- Dakshin Rajyadharpur Location in West Bengal, India Dakshin Rajyadharpur Dakshin Rajyadharpur (India)
- Coordinates: 22°46′N 88°19′E﻿ / ﻿22.76°N 88.32°E
- Country: India
- State: West Bengal
- District: Hooghly

Population (2011)
- • Total: 11,254

Languages
- • Official: Bengali, English
- Time zone: UTC+5:30 (IST)
- Vehicle registration: WB
- Website: wb.gov.in

= Dakshin Rajyadharpur =

Dakshin Rajyadharpur is a census town in Sreerampur Uttarpara CD Block in Srirampore subdivision of Hooghly district in the state of West Bengal, India.

==Geography==

===Location===
Dakshin Rajyadharpur is located at .

Belumilki and Dakshin Rajyadharpur are close to Serampore.

The area consists of flat alluvial plains that form a part of the Gangetic Delta. This belt is highly industrialised.

===Urbanisation===
Srirampore subdivision is the most urbanized of the subdivisions in Hooghly district. 73.13% of the population in the subdivision is urban and 26.88% is rural. The subdivision has 6 municipalities and 34 census towns. The municipalities are: Uttarpara Kotrung Municipality, Konnagar Municipality, Serampore Municipality, Baidyabati Municipality, Rishra Municipality and Dankuni Municipality.

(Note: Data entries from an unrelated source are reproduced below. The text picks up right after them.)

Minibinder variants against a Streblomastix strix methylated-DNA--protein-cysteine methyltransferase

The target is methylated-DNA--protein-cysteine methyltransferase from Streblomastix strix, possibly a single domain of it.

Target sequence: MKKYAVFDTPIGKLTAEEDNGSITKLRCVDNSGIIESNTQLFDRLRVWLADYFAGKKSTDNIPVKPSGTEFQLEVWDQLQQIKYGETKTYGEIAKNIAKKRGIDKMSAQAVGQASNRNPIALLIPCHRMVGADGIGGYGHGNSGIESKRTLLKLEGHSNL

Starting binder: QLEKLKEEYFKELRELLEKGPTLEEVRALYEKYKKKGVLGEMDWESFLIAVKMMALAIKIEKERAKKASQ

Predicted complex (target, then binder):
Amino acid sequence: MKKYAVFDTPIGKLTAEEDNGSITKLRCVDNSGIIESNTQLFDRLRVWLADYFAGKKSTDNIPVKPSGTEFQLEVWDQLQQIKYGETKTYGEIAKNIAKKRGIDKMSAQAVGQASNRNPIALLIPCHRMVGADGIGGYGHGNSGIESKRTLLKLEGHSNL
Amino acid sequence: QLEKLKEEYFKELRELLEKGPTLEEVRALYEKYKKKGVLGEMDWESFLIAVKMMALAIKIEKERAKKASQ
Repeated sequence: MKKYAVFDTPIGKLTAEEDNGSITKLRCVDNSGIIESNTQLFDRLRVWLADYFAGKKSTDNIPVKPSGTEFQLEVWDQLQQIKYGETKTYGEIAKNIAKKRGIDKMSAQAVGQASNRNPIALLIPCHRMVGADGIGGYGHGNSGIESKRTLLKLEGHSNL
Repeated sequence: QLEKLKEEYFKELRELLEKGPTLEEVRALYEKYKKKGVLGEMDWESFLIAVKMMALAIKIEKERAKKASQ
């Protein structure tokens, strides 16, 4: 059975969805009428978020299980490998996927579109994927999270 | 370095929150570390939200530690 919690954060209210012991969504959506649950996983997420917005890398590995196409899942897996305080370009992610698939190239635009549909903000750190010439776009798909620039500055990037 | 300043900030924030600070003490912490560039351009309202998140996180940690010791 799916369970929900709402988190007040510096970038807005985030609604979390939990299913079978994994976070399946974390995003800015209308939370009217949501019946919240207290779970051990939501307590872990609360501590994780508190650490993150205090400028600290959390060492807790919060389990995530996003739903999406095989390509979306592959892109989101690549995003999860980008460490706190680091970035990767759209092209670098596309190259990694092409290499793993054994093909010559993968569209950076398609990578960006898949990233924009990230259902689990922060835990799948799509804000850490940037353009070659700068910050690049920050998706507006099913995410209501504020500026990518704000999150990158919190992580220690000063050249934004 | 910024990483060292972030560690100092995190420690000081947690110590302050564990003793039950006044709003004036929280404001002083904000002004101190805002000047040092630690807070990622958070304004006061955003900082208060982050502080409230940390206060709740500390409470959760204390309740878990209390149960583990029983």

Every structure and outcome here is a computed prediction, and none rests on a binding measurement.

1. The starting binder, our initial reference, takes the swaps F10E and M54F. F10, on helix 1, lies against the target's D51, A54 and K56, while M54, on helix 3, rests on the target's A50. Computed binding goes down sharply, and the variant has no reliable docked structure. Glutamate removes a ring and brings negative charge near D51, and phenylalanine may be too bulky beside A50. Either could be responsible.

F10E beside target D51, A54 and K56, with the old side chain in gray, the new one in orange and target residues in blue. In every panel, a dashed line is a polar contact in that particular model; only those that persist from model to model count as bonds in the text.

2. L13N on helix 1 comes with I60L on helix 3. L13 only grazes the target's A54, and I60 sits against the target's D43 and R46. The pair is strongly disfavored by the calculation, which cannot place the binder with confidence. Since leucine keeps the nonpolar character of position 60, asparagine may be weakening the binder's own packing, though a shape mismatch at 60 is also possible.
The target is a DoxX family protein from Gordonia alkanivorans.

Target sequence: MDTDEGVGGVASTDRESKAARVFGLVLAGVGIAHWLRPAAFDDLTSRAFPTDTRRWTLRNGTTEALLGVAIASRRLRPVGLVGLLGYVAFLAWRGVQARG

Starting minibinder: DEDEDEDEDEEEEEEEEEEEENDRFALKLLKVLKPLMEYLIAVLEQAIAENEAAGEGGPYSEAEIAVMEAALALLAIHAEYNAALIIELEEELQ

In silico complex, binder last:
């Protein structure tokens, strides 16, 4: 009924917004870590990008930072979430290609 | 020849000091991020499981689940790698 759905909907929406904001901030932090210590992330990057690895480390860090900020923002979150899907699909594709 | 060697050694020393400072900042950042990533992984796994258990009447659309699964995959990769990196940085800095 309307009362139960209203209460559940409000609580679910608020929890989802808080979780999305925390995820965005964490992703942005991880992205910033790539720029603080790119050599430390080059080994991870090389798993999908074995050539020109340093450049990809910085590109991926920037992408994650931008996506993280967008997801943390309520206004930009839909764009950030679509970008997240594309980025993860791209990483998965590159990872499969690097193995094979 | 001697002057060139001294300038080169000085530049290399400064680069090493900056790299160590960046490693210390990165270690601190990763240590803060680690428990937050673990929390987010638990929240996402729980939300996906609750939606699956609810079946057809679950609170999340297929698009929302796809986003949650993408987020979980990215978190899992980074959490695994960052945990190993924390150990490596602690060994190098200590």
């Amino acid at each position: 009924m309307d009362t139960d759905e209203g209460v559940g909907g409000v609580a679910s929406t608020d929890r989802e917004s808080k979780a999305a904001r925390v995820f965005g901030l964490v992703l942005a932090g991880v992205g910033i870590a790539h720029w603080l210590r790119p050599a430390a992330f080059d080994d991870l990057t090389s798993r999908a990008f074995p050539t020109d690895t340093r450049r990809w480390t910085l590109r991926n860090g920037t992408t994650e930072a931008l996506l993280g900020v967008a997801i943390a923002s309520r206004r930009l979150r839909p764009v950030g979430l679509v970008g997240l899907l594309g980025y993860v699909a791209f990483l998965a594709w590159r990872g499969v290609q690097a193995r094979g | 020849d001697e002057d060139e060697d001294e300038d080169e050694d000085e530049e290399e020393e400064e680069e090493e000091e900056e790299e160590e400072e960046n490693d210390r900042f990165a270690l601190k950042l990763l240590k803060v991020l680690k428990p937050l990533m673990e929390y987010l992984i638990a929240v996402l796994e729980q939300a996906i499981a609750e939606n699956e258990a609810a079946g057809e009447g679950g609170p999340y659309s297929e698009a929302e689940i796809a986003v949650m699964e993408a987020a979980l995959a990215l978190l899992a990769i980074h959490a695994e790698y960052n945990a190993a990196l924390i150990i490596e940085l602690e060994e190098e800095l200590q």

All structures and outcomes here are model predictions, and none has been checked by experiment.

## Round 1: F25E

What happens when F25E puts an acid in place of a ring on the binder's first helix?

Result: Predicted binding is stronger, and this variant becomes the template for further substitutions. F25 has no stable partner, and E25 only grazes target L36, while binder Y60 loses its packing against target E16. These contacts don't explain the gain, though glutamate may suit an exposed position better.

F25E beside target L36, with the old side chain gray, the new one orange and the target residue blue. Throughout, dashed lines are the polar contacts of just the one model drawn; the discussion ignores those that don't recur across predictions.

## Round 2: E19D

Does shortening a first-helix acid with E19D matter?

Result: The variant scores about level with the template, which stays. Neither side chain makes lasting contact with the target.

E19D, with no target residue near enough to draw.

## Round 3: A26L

Amongst the CD Blocks in the subdivision, Uttarapara Serampore (census towns shown in the map alongside) had 76% urban population, Chanditala I 42%, Chanditala II 69% and Jangipara 7% (census towns in the last 3 CD Blocks are shown in a separate map). All places marked in the map are linked in the larger full screen map.

==Demographics==
As per 2011 Census of India, Dakshin Rajyadharpur had a population of 11,254, of which 5,739 (51%) were males and 5,515 (49%) were females. Population below 6 years was 984. The total number of literates in Dakshin Rajyadharpur was 9,110 (88.71% of the population over 6 years).

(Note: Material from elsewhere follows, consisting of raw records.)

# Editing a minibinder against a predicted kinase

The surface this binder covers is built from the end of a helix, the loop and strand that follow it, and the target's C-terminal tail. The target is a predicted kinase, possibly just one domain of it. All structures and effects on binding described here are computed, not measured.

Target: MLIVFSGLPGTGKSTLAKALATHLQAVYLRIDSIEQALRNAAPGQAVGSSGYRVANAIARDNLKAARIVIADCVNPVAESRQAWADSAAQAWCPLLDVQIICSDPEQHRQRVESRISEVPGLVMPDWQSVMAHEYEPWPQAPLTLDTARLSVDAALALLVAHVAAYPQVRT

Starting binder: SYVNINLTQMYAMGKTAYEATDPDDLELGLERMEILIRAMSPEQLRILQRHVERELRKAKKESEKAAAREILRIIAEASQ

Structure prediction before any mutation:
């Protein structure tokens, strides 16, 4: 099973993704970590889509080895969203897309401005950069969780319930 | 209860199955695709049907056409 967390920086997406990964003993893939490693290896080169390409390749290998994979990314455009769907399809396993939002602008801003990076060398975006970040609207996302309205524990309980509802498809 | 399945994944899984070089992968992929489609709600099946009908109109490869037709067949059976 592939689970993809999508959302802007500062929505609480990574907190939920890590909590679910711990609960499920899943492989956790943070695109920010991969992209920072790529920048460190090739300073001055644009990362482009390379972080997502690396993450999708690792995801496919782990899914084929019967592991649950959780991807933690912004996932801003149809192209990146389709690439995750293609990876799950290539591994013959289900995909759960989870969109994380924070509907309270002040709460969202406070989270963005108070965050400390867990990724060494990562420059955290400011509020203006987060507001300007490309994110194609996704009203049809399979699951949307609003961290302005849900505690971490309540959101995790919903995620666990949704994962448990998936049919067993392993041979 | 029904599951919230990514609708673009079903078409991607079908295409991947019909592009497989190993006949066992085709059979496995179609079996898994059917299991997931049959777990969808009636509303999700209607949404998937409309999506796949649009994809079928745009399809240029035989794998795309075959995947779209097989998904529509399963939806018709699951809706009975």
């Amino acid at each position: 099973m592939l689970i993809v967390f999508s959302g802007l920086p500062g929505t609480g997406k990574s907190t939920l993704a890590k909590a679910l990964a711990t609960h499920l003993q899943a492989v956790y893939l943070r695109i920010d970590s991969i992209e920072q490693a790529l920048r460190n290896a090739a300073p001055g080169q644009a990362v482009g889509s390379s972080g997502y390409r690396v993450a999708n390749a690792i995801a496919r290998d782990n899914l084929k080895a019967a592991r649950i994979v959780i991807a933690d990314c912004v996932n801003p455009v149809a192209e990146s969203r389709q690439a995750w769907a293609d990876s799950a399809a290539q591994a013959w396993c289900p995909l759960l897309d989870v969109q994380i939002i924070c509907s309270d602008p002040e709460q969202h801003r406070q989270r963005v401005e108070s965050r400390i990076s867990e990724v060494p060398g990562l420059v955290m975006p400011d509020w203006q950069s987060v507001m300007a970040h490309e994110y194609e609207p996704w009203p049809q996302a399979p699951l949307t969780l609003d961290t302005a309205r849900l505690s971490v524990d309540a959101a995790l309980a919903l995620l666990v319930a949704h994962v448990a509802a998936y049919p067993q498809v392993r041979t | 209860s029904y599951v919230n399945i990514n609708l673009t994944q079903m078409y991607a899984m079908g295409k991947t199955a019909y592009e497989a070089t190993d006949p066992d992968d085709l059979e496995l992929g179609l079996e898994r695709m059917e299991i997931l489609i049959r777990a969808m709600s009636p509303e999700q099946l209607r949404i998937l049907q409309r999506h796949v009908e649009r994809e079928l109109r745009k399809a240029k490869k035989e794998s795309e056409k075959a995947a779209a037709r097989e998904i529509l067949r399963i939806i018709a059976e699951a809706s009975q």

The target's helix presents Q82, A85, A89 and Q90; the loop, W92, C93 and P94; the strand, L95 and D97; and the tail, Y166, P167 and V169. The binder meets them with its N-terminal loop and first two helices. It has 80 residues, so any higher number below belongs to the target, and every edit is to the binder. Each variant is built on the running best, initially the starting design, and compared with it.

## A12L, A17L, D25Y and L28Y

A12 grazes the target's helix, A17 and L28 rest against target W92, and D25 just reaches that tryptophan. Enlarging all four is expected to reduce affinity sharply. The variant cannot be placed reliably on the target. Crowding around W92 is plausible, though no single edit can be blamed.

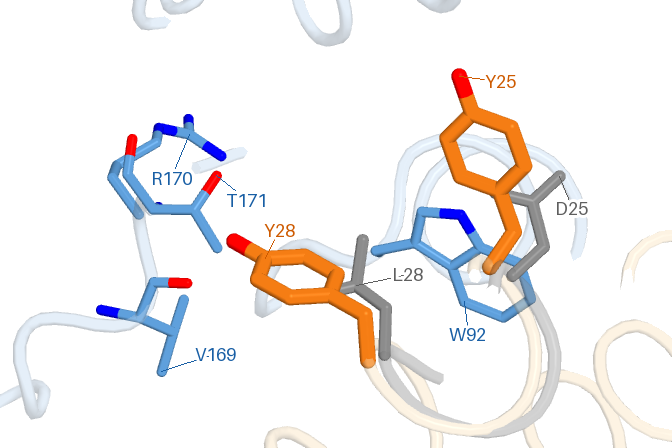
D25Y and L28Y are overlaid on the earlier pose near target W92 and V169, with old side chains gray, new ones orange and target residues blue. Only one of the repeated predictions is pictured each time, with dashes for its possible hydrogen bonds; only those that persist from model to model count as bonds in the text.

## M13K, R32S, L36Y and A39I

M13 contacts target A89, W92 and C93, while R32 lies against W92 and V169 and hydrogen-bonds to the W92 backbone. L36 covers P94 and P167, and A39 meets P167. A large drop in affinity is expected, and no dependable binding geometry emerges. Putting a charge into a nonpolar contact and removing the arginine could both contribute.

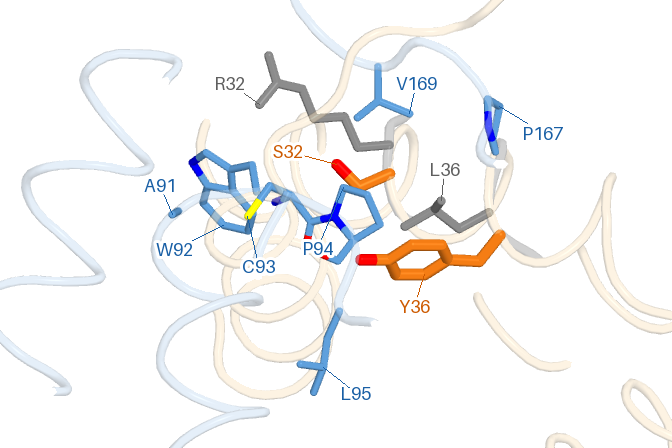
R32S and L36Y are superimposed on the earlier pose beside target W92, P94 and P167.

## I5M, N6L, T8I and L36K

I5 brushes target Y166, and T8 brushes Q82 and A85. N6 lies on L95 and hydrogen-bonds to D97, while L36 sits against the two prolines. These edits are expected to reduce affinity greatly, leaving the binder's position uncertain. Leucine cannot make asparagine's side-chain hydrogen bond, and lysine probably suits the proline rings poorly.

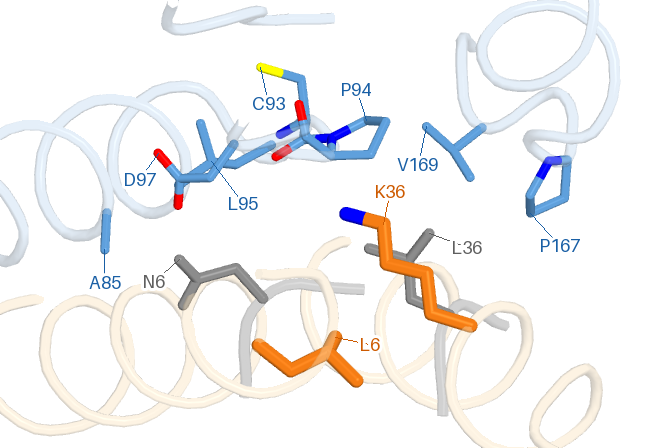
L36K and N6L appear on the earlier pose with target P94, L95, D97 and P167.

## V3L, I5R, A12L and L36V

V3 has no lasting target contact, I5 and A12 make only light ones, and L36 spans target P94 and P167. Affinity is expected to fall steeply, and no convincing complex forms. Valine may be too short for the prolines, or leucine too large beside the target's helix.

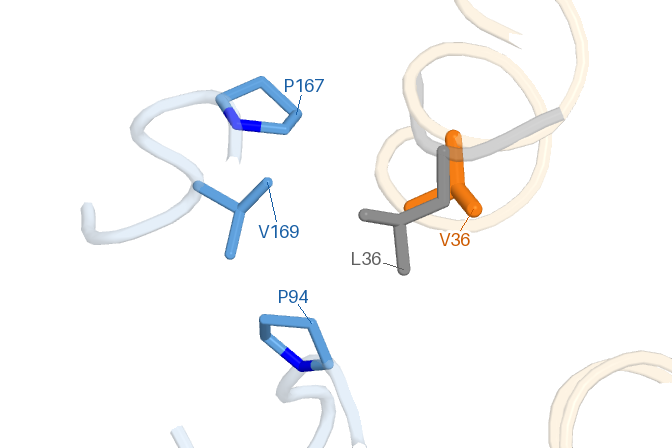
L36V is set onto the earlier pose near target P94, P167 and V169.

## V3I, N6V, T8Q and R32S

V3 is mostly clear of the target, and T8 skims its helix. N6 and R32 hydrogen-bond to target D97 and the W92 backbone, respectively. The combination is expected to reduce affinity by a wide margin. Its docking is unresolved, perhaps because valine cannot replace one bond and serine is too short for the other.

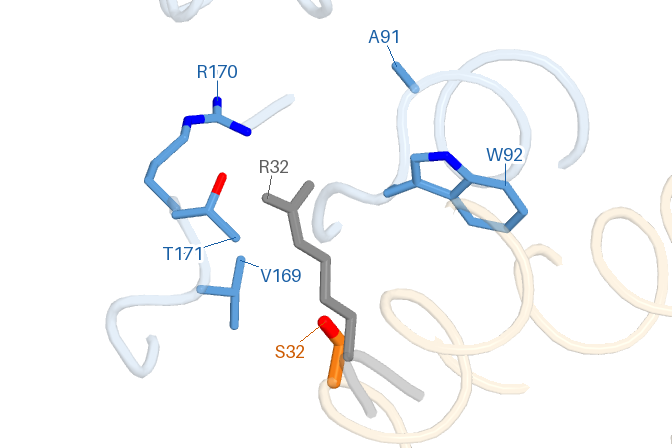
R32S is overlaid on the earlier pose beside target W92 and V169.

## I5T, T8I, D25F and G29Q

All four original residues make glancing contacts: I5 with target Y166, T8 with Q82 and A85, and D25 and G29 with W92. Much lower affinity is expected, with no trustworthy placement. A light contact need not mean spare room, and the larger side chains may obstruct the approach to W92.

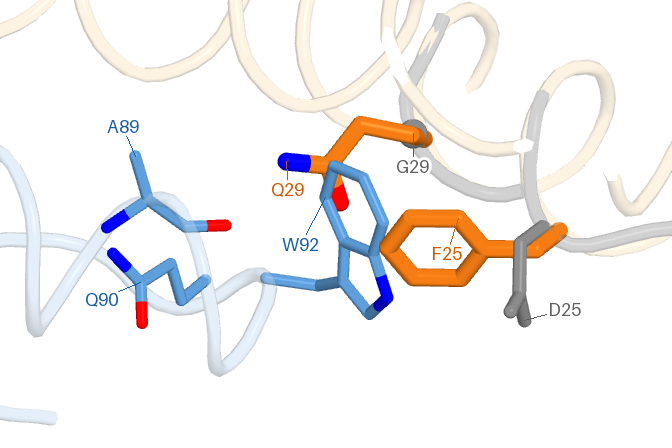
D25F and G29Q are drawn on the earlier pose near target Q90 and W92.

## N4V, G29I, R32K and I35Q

The following Municipalities and Census Towns in Hooghly district were part of Kolkata Urban Agglomeration in 2011 census: Bansberia (M), Hugli-Chinsurah (M), Bara Khejuria (Out Growth), Shankhanagar (CT), Amodghata (CT), Chak Bansberia (CT), Naldanga (CT), Kodalia (CT), Kulihanda (CT), Simla (CT), Dharmapur (CT), Bhadreswar (M), Champdani (M), Chandannagar (M Corp.), Baidyabati (M), Serampore (M), Rishra (M), Rishra (CT), Bamunari (CT), Dakshin Rajyadharpur (CT), Nabagram Colony (CT), Konnagar (M), Uttarpara Kotrung (M), Raghunathpur (PS-Dankuni) (CT), Kanaipur (CT) and Keota (CT).

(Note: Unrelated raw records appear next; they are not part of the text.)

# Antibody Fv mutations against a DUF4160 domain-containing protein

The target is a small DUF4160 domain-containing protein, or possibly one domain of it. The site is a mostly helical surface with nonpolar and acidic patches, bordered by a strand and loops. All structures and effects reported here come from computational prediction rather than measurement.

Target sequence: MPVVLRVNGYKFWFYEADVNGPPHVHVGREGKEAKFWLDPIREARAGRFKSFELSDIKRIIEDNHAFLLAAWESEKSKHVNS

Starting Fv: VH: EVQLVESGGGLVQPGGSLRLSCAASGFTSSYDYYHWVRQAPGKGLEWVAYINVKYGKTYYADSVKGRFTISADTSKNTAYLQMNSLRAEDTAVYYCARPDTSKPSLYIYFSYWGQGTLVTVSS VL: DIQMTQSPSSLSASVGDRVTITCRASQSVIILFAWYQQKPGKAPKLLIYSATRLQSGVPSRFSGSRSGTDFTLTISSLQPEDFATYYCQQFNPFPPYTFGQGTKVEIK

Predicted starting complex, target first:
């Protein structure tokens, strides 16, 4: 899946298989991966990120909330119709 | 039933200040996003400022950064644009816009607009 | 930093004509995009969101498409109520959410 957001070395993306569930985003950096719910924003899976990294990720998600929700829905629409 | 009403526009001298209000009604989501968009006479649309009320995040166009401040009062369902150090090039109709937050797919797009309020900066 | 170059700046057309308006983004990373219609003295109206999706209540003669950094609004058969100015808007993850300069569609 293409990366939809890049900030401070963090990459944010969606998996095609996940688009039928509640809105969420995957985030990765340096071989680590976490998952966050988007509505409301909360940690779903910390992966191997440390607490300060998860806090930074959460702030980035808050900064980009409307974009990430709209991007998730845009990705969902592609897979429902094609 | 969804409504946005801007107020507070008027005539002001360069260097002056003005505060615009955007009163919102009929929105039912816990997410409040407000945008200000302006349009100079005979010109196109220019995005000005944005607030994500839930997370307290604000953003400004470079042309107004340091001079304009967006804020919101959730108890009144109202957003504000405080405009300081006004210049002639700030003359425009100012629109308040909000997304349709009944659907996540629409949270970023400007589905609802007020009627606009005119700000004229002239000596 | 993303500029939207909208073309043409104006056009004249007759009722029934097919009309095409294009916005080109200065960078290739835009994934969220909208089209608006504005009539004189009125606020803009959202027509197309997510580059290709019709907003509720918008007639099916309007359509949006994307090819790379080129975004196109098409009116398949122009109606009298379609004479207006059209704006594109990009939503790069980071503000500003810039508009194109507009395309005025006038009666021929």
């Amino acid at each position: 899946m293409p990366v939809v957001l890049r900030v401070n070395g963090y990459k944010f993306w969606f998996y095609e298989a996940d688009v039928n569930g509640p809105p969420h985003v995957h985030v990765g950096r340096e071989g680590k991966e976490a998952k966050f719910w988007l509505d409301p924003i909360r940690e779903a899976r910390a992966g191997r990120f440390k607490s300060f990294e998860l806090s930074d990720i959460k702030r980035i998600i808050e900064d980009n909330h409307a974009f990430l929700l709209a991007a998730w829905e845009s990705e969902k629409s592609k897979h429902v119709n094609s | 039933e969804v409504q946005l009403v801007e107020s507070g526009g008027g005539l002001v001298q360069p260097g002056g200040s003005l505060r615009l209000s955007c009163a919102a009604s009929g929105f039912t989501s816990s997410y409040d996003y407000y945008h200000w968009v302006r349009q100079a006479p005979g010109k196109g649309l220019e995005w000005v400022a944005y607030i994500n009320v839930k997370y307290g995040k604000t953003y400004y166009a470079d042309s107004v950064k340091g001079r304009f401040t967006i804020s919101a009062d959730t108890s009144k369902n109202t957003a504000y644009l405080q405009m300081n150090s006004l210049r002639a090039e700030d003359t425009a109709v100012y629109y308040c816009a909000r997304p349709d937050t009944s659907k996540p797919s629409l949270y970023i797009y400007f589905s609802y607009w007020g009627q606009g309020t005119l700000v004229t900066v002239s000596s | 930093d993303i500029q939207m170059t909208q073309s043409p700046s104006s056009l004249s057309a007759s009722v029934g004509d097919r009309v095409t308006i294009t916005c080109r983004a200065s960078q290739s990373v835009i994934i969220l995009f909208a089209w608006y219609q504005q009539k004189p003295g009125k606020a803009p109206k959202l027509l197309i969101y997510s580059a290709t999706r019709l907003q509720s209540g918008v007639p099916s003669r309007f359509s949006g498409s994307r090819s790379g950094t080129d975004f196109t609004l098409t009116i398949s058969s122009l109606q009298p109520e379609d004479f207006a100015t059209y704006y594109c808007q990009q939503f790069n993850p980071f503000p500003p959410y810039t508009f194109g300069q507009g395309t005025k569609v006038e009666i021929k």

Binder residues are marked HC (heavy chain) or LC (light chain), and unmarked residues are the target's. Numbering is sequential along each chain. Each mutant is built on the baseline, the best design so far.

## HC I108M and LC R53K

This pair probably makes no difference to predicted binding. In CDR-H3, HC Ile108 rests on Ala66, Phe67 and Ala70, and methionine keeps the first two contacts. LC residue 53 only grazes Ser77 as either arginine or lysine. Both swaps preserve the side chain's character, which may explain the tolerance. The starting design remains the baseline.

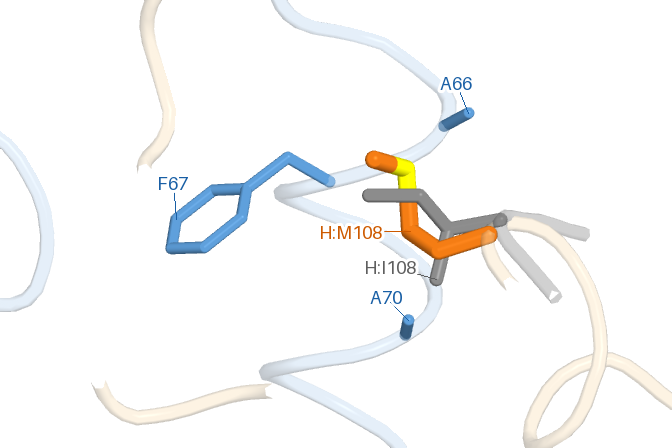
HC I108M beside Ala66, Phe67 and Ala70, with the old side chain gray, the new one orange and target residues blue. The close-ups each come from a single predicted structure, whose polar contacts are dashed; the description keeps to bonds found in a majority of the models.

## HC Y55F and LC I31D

As of 2001 India census, Dakshin Rajyadharpur had a population of 9303. Males constitute 52% of the population and females 48%. Dakshin Rajyadharpur has an average literacy rate of 77%, higher than the national average of 59.5%: male literacy is 81% and, female literacy is 72%. In Dakshin Rajyadharpur, 10% of the population is under 6 years of age.

==Economy==
- Hooghly Alloy & Steels Co. Pvt. Ltd. was established in 1985 and has a 60,000 tonnes per annum rolling mills at Dakshin Rajyadharpur.
- Nipha Exports Pvt. Ltd. situated at Old Delhi Road.
- Flipkart India Pvt. Ltd. established his warehouse branch (Aarna Projects) in 2014 at Old Delhi Road.
- Bhandari Automobiles (dealer of Maruti Suzuki) established in 2014 and situated at Old Delhi Road.
- Mukesh Hyundai ex-showroom situated at Old Delhi Road.
- Priya Mari Biscuit manufacturing unit situated at Old Delhi Road.
- Reliance e-commerce warehouse situated at Old Delhi Road.
- PU Foames Pvt. Ltd. also situated at Old Delhi Road.
- Malpani Chemicals Pvt. Ltd.

==Healthcare==
Rajyadharpur has a Primary Health Centre with ten beds.

==Transport==
State Highway 6/ Grand Trunk Road (G.T. Road) passes through Dakshin Rajyadharpur. It is also extended to State Highway 13 in the west.

===Private bus===
- 2 Bagkhal - Chunchura Court
- 26A Serampore - Aushbati
- 31 Serampore - Jangipara
- 40 Serampore - Birshibpur

===Train===
Serampore railway station on the Howrah-Bardhaman main line is the nearest railway station. It is part of the Kolkata Suburban Railway system.